I have a dateCountDF with a count corresponding to a date. I would like to randomly select a certain number of entries for each dateCountDF.month from another Dataframe entitiesDF where dateCountDF.FirstDate<entitiesDF.Date && entitiesDF.Date <= dateCountDF.LastDate and then place all the results into a new Dataframe. See Bellow for Data Example
I'm not at all sure how to approach this problem from a Spark-SQl or Spark-MapReduce perspective. The furthest I got was the naive approach, where I use a foreach on a dataFrame and then refer to the other dataframe within the function. But this doesn't work because of the distributed nature of Spark.
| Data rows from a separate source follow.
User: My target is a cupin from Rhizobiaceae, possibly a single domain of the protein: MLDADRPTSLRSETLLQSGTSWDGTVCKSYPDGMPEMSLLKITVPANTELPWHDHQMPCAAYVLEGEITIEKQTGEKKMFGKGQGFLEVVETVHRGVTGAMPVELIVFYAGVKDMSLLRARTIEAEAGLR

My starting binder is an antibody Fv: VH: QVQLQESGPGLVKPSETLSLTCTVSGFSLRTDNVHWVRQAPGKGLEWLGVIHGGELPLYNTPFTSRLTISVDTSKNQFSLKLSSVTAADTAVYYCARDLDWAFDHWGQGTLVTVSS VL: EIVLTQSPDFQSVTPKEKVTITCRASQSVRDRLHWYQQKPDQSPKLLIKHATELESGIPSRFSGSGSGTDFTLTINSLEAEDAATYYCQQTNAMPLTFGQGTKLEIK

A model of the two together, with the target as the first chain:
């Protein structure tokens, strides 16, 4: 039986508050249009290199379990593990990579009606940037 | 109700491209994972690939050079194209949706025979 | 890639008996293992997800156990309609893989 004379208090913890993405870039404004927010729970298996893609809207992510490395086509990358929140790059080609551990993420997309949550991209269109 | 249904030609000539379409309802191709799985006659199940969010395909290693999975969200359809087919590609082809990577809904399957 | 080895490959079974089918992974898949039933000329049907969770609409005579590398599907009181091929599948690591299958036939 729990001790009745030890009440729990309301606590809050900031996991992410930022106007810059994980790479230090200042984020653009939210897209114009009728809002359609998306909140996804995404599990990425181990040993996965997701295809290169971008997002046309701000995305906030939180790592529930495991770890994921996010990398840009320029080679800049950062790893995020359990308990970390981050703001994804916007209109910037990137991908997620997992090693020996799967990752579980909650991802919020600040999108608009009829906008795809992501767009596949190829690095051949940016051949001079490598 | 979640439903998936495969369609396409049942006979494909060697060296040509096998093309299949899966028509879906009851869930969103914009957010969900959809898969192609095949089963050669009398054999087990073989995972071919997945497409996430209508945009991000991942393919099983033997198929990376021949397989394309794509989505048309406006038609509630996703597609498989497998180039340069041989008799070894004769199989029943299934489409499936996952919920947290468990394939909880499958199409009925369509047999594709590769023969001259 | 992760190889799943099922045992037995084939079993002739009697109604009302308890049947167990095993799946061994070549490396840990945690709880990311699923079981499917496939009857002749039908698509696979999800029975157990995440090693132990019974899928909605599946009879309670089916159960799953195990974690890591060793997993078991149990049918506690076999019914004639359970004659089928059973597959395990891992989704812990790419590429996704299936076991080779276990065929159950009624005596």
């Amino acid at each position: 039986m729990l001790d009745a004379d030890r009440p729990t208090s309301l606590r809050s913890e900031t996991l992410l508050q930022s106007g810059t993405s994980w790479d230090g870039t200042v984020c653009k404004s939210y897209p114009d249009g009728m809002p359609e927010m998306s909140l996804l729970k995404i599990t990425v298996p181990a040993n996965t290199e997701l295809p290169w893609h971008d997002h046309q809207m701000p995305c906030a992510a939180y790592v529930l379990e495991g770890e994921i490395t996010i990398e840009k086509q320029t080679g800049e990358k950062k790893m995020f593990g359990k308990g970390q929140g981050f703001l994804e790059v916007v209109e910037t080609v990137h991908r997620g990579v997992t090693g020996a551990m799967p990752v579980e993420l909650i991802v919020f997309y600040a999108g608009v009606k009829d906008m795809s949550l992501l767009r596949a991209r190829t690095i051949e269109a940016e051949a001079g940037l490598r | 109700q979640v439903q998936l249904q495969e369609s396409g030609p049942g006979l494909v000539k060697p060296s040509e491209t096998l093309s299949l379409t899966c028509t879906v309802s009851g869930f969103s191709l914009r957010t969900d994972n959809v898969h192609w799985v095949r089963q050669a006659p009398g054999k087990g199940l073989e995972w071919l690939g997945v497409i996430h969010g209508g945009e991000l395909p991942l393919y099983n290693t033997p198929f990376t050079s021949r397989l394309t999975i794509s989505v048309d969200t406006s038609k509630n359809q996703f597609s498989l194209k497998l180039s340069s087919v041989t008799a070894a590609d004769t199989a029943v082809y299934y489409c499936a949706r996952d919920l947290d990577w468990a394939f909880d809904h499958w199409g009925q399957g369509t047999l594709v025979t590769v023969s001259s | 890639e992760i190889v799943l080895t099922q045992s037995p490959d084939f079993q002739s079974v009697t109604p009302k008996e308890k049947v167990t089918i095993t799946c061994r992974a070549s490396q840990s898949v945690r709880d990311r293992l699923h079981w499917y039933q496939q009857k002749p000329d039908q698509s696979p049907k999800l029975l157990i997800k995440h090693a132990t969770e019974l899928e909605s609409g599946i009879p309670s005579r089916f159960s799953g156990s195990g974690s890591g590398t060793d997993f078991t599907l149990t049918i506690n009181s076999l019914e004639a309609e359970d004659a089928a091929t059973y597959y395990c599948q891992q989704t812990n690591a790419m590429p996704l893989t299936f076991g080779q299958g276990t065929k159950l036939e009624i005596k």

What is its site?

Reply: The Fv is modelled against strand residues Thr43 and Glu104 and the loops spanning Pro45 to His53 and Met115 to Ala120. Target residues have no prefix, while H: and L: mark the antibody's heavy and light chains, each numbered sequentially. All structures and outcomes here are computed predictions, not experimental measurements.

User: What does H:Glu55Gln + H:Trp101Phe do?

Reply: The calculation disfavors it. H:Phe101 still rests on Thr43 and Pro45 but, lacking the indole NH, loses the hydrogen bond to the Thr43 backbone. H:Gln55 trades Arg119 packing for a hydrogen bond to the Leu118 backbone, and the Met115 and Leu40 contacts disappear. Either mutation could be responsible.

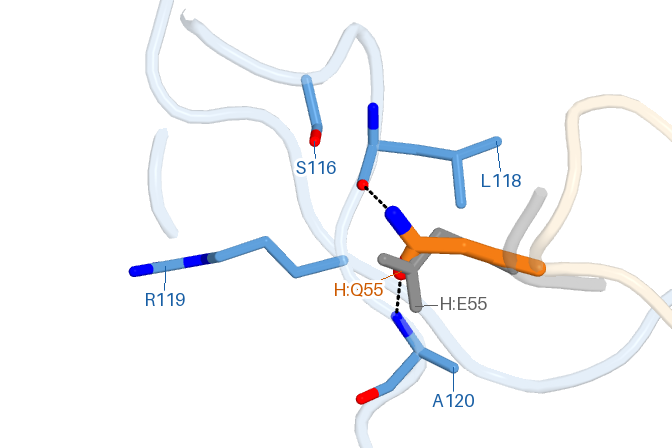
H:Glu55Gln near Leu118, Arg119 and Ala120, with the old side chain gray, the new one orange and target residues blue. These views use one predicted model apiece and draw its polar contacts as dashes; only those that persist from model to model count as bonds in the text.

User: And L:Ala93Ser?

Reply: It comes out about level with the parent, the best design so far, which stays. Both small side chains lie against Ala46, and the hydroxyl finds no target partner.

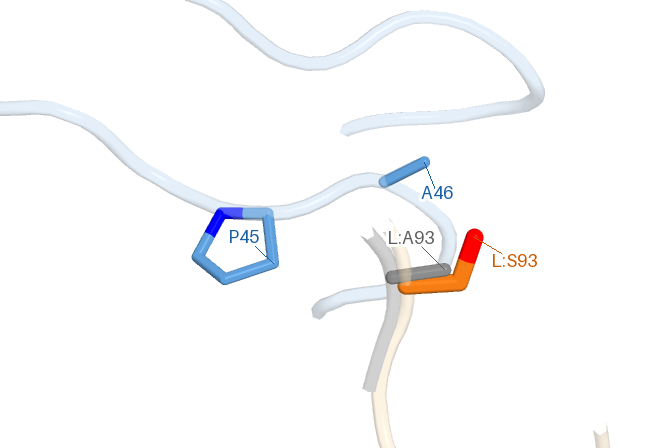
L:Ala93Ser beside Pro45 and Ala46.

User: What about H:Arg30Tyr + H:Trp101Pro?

val randomEntites = dateCountDF.foreach(x => {
val count:Int = x(1).toString().toInt
val result = entitiesDF.take(count)
return result
})
DataFrames
**dateCountDF**
| Date | Count |
+----------+----------------+
|2016-08-31| 4|
|2015-12-31| 1|
|2016-09-30| 5|
|2016-04-30| 5|
|2015-11-30| 3|
|2016-05-31| 7|
|2016-11-30| 2|
|2016-07-31| 5|
|2016-12-31| 9|
|2014-06-30| 4|
+----------+----------------+
only showing top 10 rows
**entitiesDF**
| ID | FirstDate | LastDate |
+----------+-----------------+----------+
| 296| 2014-09-01|2015-07-31|
| 125| 2015-10-01|2016-12-31|
| 124| 2014-08-01|2015-03-31|
| 447| 2017-02-01|2017-01-01|
| 307| 2015-01-01|2015-04-30|
| 574| 2016-01-01|2017-01-31|
| 613| 2016-04-01|2017-02-01|
| 169| 2009-08-23|2016-11-30|
| 205| 2017-02-01|2017-02-01|
| 433| 2015-03-01|2015-10-31|
+----------+-----------------+----------+
only showing top 10 rows
Edit:
For clarification.
My inputs are entitiesDF and dateCountDF. I want to loop through dateCountDF and for each row I want to select a random number of entities in entitiesDF where dateCountDF.FirstDate<entitiesDF.Date && entitiesDF.Date <= dateCountDF.LastDate
To select random you do like this in scala
import random
def sampler(df, col, records):
# Calculate number of rows
colmax = df.count()
# Create random sample from range
vals = random.sample(range(1, colmax), records)
# Use 'vals' to filter DataFrame using 'isin'
return df.filter(df[col].isin(vals))
select random number of rows you want store in dataframe and the add this data in the another dataframe for this you can use unionAll.